:: Task input

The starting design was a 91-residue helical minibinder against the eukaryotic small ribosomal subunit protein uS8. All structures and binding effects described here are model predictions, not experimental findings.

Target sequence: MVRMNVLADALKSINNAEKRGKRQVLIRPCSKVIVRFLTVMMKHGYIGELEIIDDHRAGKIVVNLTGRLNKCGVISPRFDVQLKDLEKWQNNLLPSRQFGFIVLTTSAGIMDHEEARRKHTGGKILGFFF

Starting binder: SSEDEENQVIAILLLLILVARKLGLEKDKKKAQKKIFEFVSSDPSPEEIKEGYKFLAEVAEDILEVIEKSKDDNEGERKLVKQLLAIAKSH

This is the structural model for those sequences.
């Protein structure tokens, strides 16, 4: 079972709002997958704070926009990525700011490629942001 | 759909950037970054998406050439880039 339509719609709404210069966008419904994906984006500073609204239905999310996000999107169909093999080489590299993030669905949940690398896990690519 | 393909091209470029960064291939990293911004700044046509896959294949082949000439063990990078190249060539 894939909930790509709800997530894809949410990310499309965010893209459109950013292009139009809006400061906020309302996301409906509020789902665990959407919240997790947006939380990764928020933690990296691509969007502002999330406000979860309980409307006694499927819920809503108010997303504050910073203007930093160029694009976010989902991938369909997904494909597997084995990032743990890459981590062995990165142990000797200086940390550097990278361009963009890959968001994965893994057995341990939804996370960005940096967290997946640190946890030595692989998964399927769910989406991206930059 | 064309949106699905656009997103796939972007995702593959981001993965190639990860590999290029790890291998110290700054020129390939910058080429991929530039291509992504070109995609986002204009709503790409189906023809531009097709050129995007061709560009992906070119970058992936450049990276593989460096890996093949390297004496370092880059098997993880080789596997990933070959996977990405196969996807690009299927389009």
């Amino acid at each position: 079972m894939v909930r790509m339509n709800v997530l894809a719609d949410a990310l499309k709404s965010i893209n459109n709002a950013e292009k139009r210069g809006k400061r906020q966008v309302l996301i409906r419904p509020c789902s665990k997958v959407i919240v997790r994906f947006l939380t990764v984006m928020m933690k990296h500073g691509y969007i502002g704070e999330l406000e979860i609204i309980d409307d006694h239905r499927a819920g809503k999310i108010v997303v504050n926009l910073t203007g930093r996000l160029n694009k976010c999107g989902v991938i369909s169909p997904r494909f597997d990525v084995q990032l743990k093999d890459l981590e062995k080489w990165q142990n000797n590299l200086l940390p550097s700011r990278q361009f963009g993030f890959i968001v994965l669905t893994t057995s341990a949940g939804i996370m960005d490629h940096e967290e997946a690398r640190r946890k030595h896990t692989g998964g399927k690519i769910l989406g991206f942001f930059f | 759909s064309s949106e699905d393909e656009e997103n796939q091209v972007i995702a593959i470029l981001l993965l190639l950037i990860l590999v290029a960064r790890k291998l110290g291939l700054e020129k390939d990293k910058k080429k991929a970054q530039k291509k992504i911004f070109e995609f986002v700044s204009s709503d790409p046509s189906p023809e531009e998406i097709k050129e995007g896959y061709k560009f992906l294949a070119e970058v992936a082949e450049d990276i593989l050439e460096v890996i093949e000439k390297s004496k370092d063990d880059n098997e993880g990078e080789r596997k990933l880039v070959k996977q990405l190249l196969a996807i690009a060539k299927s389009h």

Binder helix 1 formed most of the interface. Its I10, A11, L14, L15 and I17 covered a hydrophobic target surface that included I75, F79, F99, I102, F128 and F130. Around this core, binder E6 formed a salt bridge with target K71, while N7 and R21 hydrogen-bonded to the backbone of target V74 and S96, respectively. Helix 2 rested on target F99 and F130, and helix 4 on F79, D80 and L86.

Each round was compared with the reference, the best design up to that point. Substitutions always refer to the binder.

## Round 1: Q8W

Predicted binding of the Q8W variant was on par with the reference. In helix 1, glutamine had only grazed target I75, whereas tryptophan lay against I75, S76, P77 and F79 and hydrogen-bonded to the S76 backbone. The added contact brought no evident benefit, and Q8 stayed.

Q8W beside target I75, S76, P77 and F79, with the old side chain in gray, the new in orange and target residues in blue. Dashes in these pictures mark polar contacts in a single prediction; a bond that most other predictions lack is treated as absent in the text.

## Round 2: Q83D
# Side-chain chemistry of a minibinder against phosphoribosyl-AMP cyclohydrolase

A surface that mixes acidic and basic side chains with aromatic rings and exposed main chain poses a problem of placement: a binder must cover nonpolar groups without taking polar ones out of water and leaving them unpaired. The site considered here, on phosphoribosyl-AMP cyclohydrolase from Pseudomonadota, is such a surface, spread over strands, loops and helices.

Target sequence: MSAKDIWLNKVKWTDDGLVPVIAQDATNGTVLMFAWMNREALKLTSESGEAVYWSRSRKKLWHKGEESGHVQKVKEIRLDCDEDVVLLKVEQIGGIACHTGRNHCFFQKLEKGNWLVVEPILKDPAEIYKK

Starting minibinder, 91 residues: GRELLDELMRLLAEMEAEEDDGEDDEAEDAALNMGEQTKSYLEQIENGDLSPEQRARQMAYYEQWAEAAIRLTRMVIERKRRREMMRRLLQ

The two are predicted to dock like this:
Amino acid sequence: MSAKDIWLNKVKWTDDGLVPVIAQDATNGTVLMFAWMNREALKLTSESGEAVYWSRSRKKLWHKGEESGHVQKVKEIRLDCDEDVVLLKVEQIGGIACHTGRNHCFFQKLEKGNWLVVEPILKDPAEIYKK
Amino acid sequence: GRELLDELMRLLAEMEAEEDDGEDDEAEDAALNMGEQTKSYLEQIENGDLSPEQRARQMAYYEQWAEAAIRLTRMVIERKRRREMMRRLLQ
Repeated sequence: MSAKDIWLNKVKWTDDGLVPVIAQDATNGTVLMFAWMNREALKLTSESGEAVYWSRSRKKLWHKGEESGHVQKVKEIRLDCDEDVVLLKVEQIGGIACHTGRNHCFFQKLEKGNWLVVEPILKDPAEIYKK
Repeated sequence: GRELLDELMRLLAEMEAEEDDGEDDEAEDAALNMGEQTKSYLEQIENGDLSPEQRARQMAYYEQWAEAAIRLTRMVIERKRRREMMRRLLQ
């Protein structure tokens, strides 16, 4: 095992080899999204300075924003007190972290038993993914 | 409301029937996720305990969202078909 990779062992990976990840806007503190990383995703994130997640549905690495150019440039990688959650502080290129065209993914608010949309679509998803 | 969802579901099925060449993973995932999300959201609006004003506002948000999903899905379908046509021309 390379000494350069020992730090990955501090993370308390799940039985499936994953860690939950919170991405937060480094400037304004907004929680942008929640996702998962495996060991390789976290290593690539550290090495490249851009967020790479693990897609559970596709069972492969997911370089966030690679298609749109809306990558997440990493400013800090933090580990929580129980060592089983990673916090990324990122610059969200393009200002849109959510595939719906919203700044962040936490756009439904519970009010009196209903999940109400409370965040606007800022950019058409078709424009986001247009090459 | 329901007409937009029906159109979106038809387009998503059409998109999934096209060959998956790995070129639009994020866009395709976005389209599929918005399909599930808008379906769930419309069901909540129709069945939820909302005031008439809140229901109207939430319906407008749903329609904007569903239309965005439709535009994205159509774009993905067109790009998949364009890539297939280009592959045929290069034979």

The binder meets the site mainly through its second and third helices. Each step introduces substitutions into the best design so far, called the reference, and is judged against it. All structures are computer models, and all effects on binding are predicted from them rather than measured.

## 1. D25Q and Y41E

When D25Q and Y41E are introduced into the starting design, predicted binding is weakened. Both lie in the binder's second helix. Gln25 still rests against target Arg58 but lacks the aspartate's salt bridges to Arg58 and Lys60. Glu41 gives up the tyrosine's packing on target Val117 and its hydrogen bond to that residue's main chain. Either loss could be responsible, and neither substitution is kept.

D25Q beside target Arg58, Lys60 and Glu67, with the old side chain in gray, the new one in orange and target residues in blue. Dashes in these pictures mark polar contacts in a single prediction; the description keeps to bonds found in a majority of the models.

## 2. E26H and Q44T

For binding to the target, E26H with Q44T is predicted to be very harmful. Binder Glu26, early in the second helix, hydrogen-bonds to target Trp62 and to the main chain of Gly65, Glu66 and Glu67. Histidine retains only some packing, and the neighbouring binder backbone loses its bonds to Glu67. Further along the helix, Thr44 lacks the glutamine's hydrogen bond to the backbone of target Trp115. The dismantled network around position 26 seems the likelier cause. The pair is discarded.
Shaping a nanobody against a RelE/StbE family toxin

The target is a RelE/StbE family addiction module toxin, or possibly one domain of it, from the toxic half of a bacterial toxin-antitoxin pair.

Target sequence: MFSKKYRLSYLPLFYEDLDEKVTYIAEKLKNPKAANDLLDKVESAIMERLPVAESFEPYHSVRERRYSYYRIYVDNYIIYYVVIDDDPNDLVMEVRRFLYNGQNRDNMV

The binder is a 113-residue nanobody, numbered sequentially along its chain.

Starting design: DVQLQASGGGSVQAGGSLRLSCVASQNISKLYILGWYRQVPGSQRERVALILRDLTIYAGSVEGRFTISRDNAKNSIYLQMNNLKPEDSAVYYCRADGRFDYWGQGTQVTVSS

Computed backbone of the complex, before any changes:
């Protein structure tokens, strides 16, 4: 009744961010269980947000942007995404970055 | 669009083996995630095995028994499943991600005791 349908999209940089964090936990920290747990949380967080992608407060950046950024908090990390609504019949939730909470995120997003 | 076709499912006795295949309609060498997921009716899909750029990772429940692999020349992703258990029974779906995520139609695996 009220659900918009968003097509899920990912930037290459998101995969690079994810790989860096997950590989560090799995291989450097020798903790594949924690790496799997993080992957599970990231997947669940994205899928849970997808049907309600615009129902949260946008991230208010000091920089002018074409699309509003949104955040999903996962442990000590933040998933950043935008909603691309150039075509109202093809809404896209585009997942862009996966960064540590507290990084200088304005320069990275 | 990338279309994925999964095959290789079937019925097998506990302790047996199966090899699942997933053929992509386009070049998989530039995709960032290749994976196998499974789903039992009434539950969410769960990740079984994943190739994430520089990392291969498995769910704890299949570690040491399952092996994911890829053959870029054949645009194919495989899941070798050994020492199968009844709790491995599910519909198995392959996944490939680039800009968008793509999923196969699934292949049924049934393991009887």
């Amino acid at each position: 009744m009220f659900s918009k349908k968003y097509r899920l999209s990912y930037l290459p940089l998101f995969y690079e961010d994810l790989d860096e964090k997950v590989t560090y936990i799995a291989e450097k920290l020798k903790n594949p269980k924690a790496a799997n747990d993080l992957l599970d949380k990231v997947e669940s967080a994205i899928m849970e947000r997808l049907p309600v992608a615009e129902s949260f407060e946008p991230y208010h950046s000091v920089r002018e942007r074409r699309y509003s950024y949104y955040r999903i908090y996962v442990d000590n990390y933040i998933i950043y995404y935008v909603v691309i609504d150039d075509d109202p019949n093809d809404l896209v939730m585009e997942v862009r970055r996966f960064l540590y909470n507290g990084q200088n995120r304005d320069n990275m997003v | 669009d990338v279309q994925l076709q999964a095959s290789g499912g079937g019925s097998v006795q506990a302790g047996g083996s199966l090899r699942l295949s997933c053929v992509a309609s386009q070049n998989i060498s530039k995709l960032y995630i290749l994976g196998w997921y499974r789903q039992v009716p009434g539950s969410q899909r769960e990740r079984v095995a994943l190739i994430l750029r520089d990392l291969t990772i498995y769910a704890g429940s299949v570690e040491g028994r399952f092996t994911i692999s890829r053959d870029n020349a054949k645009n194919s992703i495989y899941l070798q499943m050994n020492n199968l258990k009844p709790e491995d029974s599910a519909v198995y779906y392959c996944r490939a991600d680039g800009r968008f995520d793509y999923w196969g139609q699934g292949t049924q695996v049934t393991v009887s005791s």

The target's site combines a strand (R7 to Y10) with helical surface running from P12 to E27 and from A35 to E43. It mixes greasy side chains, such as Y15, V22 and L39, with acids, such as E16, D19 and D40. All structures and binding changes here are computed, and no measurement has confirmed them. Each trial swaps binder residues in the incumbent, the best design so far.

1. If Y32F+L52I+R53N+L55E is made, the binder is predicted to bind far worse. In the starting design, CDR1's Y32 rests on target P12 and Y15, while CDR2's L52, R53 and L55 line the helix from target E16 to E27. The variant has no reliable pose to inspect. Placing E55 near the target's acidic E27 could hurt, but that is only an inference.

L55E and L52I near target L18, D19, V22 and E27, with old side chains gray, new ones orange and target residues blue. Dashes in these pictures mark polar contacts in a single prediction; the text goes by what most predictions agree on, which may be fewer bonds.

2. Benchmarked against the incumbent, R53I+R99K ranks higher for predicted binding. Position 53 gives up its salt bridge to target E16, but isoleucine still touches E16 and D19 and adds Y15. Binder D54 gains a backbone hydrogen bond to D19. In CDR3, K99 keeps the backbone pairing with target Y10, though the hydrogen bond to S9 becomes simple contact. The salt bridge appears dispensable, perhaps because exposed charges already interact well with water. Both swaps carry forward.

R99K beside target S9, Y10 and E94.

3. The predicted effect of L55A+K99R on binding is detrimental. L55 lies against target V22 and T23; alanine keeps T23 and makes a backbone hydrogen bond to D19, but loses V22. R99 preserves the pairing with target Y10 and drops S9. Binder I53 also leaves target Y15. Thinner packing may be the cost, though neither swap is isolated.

::::

### Aim of the exercise
Across all the lines of the data, count those that include the word "StbE" and reply with that number only.

### Finished exercise
2